● **Task item**:
Give back, exactly as written, the lines from the beginning of the listing through the one that contains "The predicted pose".
------------------------------------------------------------------------
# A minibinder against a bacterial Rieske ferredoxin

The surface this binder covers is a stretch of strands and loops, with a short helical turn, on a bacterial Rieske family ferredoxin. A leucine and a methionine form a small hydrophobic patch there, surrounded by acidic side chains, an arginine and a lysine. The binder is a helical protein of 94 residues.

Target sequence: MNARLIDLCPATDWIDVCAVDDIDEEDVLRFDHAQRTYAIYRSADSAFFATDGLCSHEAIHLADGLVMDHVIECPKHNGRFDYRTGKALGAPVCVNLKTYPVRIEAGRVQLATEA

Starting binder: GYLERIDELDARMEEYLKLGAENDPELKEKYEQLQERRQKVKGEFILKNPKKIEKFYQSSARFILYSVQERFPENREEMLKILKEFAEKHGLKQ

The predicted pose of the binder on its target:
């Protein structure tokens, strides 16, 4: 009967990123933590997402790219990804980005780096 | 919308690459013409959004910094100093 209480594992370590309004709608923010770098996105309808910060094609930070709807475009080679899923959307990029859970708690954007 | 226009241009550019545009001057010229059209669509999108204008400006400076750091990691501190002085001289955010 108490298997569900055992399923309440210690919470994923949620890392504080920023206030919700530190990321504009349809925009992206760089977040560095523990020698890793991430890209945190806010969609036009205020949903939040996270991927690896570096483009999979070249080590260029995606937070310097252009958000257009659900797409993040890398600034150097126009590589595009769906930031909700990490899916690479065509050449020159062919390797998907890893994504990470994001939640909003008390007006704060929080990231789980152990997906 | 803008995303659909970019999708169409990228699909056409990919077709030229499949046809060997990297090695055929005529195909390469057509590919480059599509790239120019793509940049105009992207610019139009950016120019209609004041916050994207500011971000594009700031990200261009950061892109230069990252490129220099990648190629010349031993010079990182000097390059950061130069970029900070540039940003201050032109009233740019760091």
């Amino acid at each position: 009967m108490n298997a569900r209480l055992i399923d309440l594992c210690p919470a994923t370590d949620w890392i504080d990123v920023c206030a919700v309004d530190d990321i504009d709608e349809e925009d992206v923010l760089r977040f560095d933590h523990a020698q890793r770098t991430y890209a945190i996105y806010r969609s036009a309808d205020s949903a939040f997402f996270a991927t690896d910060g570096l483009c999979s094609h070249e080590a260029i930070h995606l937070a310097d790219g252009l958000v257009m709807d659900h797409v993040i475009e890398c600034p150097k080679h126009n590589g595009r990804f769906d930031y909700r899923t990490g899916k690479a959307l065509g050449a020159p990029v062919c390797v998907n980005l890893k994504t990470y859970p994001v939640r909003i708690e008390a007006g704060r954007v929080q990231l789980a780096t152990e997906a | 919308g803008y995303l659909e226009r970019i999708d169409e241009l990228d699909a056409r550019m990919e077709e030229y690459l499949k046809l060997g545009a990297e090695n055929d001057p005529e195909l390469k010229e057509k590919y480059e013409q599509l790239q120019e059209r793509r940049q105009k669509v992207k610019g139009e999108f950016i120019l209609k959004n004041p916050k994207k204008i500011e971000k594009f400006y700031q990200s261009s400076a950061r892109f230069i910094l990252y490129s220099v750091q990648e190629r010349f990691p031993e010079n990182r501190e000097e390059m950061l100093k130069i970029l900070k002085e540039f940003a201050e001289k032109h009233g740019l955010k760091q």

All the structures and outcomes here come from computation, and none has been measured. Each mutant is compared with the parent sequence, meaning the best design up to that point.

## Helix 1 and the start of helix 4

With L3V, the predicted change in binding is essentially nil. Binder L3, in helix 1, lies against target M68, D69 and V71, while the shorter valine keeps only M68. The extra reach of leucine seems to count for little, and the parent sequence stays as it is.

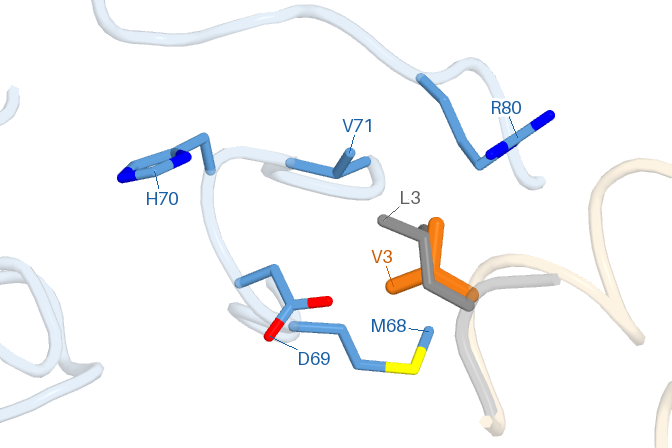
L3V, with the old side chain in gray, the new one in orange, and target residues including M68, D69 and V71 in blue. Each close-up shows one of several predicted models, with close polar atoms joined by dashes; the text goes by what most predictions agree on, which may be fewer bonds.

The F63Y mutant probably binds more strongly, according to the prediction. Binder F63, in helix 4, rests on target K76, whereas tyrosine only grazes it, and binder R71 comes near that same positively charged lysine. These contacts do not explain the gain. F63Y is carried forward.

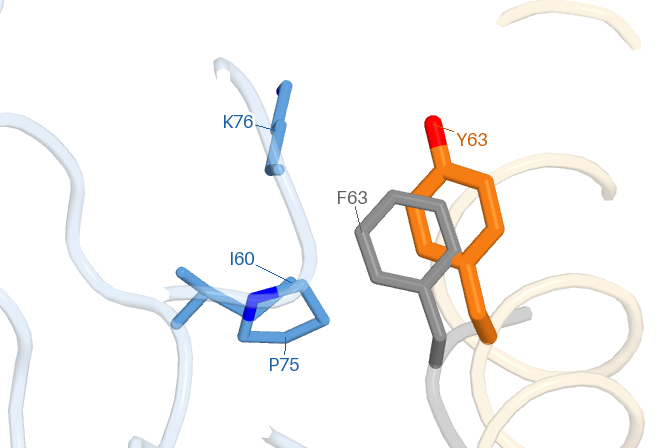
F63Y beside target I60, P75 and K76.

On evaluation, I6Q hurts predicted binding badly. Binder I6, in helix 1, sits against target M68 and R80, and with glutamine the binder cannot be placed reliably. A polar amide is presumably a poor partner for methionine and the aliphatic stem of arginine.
------------------------------------------------------------------------
● **Answer**:
# A minibinder against a bacterial Rieske ferredoxin

The surface this binder covers is a stretch of strands and loops, with a short helical turn, on a bacterial Rieske family ferredoxin. A leucine and a methionine form a small hydrophobic patch there, surrounded by acidic side chains, an arginine and a lysine. The binder is a helical protein of 94 residues.

Target sequence: MNARLIDLCPATDWIDVCAVDDIDEEDVLRFDHAQRTYAIYRSADSAFFATDGLCSHEAIHLADGLVMDHVIECPKHNGRFDYRTGKALGAPVCVNLKTYPVRIEAGRVQLATEA

Starting binder: GYLERIDELDARMEEYLKLGAENDPELKEKYEQLQERRQKVKGEFILKNPKKIEKFYQSSARFILYSVQERFPENREEMLKILKEFAEKHGLKQ

The predicted pose of the binder on its target:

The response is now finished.